The solubility model parameters are: ${\delta }_D$ denoted as the “dispersion” or Van der Waals component of a molecule, ${\delta }_P$ is the “polar” component, and ${\delta }_H$ is the “hydrogen-bonding” component. HSP provides an objective “distance” measure for likeness or similarity between two molecules in 3D space. Given two chemicals with HSP [${\delta }_{D1}$, ${\delta }_{P1}$, ${\delta }_{H1}$] and [${\delta }_{D2}$, ${\delta }_{P2}$, ${\delta }_{H2}$], the HSP distance is given by: $R_a=\sqrt{4{\left({\delta }_{D1}-{\delta }_{D2}\right)}^2+{\left({\delta }_{P1}-{\delta }_{P2}\right)}^2+{\left({\delta }_{H1}-{\delta }_{H2}\right)}^2}$. The HSP for a mixture of substances can be calculated for each of the components, D, P, and H, as ${\delta }_{mix}={\displaystyle \sum }_i{\delta }_i{\phi }_i,$ where ${\phi }_i$ is the fraction of a substance in the mixture.

4. Conclusions

CBD-loaded EC-based LSNs (220–260 nm in diameter, 70–85% entrapment efficiency) were characterized and shown to lack any crystalline regions, implying a uniform distribution of molecular structures in the nanoparticles. In addition, it was possible to show a relationship between the thermal characterization and CBD release profile, showing an effect of the stabilizing lipid. Since the SALA melting point (36 °C) was below the experimental temperature compared to CA (51 °C), it is assumed that SALA was released into the system in its liquid form, facilitating the solubilization of CBD. We have shown that EC-based LSNs were able to deliver CBD into and through rat skin in an in vitro diffusion cell model.
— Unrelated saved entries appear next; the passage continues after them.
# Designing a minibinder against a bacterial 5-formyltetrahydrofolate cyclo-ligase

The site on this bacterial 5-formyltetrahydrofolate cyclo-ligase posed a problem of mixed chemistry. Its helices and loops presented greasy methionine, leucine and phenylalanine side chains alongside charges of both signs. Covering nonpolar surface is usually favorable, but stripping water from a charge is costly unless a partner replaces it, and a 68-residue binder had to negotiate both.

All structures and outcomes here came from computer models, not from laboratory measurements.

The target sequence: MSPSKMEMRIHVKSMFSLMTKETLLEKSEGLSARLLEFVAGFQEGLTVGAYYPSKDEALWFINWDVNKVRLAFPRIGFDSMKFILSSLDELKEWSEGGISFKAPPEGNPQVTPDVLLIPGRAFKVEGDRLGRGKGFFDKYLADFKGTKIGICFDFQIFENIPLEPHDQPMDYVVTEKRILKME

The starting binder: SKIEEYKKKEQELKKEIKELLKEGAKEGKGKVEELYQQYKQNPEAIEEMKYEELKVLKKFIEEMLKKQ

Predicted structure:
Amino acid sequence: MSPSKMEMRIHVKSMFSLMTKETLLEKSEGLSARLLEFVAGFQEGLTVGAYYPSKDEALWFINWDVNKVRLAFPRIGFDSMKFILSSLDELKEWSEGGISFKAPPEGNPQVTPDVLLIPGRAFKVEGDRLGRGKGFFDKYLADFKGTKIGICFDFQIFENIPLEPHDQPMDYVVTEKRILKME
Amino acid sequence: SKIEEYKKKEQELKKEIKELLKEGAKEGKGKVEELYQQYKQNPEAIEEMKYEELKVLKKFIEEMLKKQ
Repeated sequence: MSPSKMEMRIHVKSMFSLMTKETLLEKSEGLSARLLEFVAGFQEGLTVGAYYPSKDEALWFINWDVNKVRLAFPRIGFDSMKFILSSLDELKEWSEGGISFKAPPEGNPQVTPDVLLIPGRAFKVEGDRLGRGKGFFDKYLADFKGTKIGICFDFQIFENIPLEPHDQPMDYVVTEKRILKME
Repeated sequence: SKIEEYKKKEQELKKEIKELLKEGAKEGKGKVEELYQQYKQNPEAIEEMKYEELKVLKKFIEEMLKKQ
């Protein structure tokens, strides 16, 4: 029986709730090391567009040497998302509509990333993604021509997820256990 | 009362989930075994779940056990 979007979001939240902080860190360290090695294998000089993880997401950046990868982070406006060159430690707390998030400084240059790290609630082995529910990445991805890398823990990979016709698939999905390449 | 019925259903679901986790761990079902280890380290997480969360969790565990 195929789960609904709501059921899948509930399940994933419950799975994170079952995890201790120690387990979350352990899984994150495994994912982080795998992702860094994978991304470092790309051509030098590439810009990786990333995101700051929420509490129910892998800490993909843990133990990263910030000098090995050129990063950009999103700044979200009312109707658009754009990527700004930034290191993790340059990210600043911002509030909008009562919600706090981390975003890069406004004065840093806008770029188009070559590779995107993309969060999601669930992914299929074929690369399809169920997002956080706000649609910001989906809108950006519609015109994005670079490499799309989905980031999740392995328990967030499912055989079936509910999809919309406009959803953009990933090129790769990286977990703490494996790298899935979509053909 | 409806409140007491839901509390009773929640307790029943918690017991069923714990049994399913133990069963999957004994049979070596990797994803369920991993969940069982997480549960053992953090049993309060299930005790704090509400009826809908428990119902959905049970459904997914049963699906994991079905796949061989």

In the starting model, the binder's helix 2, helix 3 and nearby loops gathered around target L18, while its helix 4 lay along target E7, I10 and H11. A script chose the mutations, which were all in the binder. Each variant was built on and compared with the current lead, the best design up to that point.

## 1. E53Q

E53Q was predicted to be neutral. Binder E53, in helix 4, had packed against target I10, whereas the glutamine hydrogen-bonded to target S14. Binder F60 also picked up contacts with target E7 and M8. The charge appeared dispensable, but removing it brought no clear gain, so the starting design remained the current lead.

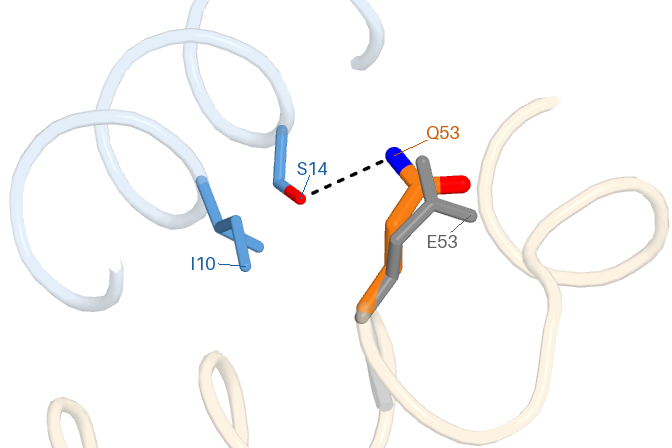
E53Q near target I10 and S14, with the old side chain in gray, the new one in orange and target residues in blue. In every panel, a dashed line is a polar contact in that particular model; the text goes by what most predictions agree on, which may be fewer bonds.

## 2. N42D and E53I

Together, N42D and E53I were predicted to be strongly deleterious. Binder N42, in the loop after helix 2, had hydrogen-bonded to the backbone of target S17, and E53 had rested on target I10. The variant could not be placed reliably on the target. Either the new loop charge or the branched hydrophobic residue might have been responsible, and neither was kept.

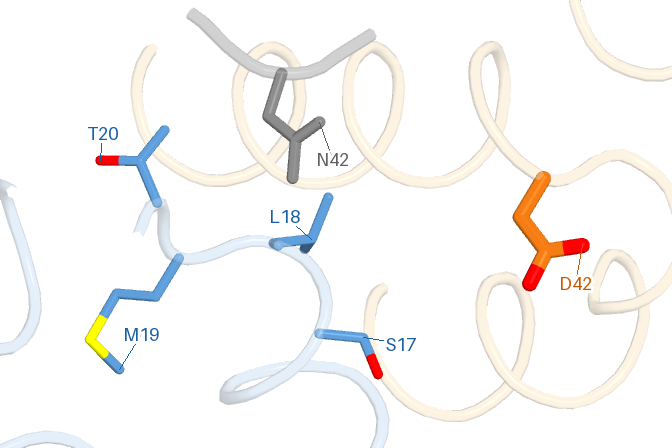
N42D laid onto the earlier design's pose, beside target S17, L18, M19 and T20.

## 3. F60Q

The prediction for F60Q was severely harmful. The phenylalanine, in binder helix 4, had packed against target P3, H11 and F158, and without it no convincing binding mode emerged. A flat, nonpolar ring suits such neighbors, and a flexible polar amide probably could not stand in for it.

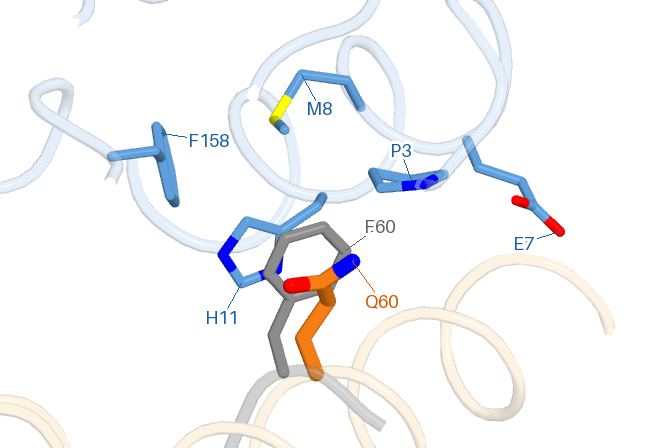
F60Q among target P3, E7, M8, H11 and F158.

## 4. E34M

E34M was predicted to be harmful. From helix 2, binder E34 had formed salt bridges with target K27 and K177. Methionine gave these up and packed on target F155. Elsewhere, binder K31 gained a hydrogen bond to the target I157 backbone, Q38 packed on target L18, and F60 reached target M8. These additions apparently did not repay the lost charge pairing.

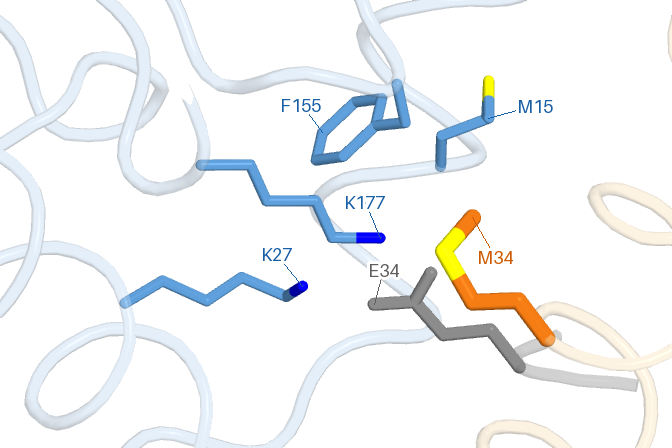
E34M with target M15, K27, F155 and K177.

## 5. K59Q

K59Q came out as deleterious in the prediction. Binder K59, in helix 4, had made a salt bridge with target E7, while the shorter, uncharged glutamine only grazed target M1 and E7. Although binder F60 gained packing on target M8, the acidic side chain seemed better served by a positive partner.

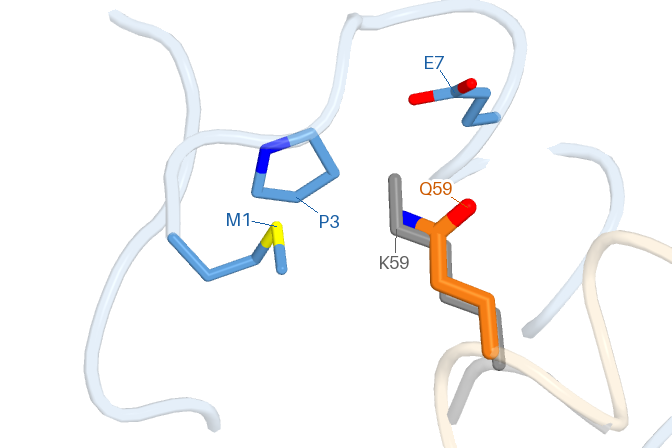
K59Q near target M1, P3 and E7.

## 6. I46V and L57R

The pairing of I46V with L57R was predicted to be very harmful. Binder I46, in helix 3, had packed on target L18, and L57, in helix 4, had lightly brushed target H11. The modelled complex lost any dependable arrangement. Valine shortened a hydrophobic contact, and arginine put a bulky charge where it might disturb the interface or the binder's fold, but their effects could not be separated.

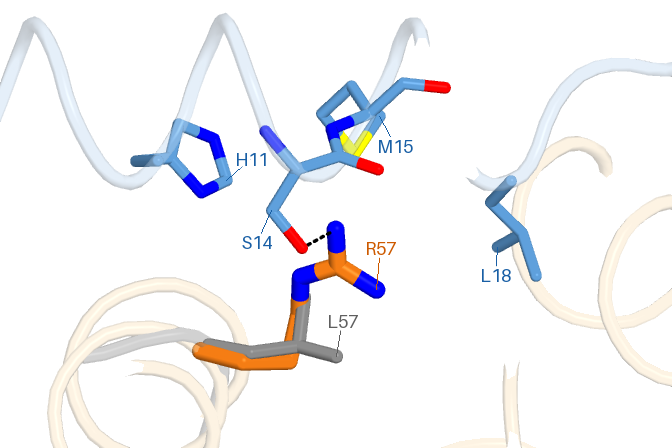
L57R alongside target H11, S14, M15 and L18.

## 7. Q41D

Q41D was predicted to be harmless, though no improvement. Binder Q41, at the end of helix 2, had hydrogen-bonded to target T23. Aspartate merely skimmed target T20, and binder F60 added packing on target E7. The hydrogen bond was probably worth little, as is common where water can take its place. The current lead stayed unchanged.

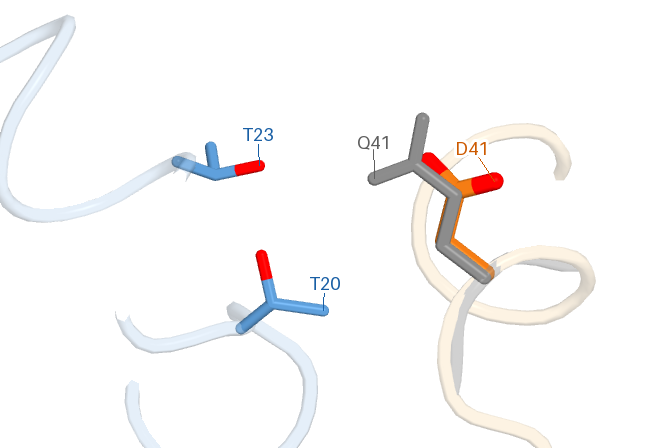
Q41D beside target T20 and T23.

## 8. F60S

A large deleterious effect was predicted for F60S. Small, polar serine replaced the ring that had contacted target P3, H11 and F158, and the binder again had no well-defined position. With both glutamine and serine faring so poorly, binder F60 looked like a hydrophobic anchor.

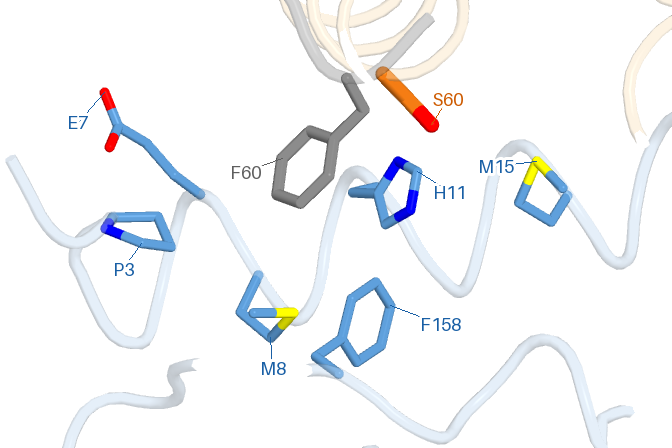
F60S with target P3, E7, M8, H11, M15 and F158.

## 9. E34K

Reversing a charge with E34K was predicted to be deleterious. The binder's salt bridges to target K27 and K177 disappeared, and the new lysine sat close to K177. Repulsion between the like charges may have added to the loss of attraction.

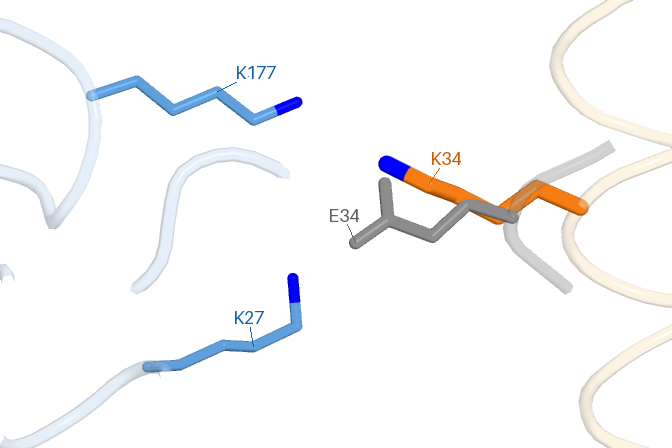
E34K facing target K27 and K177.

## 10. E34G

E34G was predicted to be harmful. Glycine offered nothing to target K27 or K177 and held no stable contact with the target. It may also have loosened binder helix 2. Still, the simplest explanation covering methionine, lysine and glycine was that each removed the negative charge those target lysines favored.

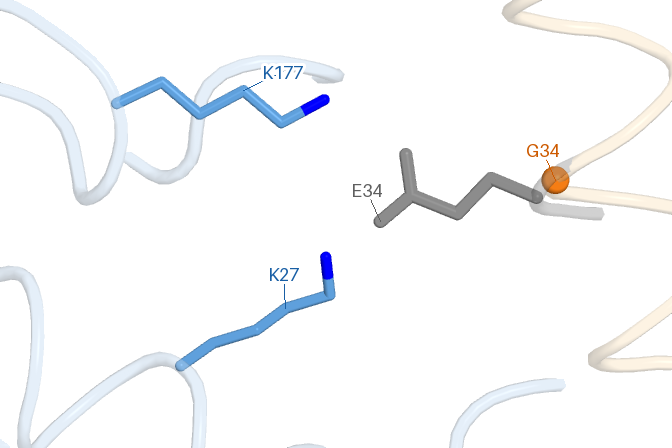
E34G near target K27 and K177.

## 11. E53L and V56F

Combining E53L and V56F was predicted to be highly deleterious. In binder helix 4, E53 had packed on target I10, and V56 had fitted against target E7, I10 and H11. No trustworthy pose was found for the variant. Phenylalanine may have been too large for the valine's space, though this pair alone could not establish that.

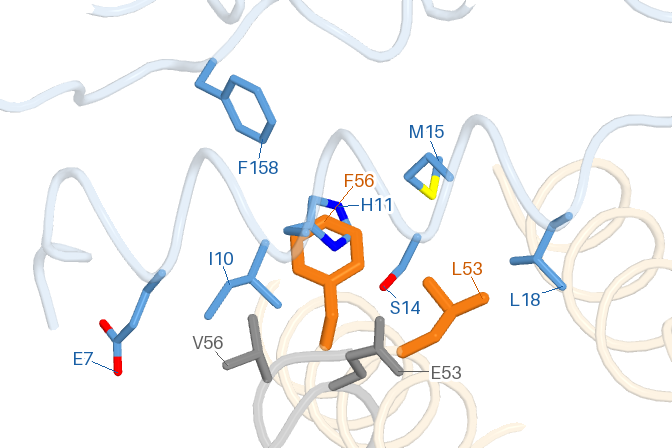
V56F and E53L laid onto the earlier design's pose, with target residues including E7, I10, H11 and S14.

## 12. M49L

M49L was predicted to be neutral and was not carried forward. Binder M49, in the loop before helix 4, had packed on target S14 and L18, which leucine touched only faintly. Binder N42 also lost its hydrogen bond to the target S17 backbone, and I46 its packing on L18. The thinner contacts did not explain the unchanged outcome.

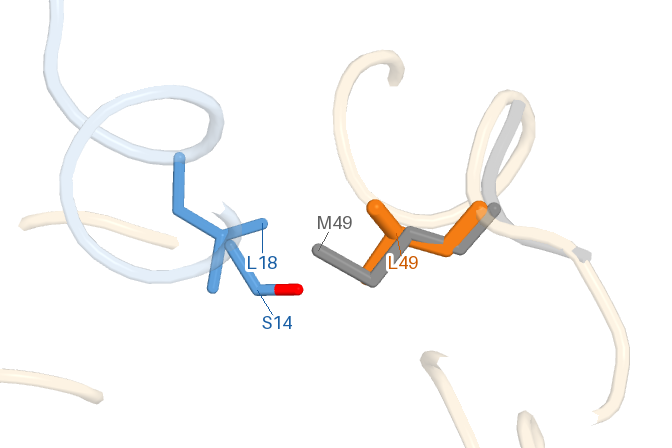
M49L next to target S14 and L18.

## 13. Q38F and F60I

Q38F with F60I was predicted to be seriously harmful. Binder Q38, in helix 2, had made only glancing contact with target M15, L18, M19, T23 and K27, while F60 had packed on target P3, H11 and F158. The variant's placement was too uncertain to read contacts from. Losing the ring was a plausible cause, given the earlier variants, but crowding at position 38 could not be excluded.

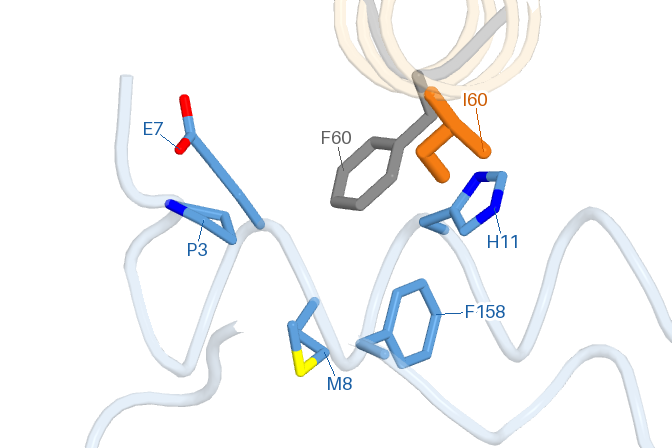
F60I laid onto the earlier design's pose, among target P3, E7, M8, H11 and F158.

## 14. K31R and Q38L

The LSNs also showed selective permeation and dissolution properties with respect to the incorporated stabilizing lipid. The melting point of these excipients significantly influenced the permeation and its further physicochemical stability of CBD at the application site. The CA-, LA-, and SALA-stabilized NPs showed a better skin retention of CBD (>3.0 μg/cm²) compared to nanoparticles stabilized with SA (2 μg/cm²), a lipid with a higher melting point relative to the others. Since CA and its formulation have the lowest affinity to CBD, SA-stabilized NPs loaded with CBD have the highest activity in terms of CBD saturation, and consequently, a significantly high percutaneous permeability was obtained after 6 h in a skin permeation study relative to the other LSNs. Considering the applicability of the CBD-loaded LSNs for the treatment of inflammatory conditions, and particularly for psoriasis, it was shown that CBD containing LSNs reduced TNF-α-induced release of pro-inflammatory cytokines, IL-6 and IL-8, in a HaCaT cell model when applied in combination with BSA as a release mediator. It was shown that both cytokines were suppressed by 20–40% after treatment with CBD-loaded LSNs relative to the untreated inflamed cells. These findings emphasize the vital role of stabilizing lipids in CBD-containing nanoparticulate systems. Further in vivo studies remain to be done to practically evaluate LSN potential in pre-clinical and clinical trials.